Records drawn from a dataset
————————

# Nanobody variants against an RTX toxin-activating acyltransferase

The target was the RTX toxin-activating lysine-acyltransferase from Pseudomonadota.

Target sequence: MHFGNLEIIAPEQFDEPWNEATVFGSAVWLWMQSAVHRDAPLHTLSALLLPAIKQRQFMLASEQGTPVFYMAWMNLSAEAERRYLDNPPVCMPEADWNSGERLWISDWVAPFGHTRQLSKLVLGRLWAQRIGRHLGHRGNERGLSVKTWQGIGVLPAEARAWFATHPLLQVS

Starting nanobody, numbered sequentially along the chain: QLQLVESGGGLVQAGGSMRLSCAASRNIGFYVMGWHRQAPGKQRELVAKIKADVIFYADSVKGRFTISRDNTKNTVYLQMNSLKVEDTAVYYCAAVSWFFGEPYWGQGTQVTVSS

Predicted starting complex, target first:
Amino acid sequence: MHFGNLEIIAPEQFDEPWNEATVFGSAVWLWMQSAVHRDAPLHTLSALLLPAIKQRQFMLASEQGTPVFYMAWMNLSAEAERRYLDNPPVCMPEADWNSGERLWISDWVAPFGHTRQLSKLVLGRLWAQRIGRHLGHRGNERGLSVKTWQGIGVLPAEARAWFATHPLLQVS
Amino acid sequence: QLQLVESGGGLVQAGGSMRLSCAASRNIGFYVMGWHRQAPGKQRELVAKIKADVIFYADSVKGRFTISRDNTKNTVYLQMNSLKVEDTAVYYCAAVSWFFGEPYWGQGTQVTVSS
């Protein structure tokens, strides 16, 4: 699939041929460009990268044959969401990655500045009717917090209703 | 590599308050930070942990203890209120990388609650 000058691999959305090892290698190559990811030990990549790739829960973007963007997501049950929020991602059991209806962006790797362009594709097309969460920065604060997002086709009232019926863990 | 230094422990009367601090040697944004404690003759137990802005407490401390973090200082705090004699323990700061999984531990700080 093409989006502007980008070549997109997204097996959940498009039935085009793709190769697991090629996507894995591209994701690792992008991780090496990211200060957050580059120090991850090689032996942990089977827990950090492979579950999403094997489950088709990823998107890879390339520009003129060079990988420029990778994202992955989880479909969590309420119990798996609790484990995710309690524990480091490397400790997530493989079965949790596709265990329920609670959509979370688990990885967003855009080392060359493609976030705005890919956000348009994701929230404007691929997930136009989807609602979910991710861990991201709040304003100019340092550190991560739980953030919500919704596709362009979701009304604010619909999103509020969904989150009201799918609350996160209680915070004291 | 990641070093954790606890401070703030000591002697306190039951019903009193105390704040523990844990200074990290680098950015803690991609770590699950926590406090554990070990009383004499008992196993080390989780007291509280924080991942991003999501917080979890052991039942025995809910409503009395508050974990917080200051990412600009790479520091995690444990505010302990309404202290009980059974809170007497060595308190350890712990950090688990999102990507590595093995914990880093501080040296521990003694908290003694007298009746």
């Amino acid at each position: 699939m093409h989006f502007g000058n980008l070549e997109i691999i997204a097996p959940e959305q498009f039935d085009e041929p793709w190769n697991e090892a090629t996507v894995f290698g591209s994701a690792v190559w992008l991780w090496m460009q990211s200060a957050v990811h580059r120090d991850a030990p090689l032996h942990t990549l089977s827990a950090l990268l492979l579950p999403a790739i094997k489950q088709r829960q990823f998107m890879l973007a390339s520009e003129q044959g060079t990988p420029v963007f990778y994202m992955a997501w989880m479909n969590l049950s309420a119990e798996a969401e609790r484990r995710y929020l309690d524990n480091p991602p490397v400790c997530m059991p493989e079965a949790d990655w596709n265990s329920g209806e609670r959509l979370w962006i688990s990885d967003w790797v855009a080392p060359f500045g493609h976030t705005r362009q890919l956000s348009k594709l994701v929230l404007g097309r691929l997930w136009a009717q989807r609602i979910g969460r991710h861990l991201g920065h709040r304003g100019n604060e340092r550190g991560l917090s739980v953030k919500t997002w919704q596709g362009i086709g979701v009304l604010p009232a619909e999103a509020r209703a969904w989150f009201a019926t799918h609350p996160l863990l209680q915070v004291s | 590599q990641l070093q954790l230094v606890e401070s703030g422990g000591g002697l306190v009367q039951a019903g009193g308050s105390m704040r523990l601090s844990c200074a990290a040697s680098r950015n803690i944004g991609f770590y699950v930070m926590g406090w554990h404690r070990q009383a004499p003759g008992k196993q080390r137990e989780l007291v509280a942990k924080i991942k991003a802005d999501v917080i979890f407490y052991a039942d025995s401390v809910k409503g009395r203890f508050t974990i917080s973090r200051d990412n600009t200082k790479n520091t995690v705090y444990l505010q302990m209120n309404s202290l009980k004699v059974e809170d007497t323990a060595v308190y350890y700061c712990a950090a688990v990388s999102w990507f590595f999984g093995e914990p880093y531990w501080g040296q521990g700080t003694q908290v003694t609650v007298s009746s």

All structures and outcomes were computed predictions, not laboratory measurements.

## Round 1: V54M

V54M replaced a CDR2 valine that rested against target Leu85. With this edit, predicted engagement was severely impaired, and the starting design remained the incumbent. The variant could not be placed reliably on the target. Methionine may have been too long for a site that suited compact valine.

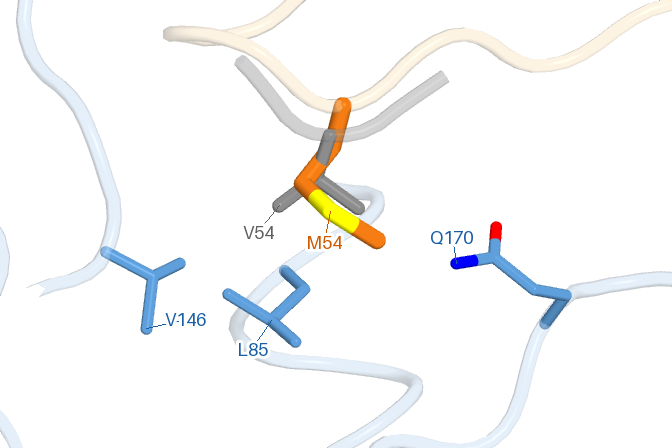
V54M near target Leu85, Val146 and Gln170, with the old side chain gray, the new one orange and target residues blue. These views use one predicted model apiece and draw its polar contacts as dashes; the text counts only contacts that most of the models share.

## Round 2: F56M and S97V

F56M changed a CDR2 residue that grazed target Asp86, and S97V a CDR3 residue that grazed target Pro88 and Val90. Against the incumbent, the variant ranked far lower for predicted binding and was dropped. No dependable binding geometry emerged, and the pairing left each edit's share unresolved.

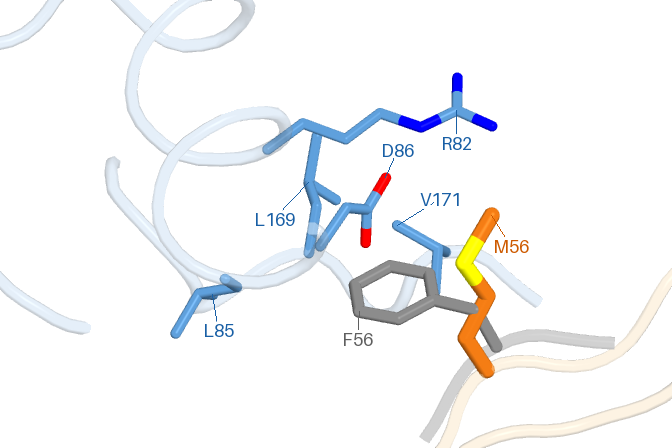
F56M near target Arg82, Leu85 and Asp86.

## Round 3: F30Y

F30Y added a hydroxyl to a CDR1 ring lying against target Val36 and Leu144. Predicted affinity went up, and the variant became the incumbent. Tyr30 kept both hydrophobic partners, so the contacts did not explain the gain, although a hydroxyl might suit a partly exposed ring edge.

————————

◆ Task instructions
Check each line above for the string "toxin", then copy the ones that have it.

◆ Answer section
# Nanobody variants against an RTX toxin-activating acyltransferase
The target was the RTX toxin-activating lysine-acyltransferase from Pseudomonadota.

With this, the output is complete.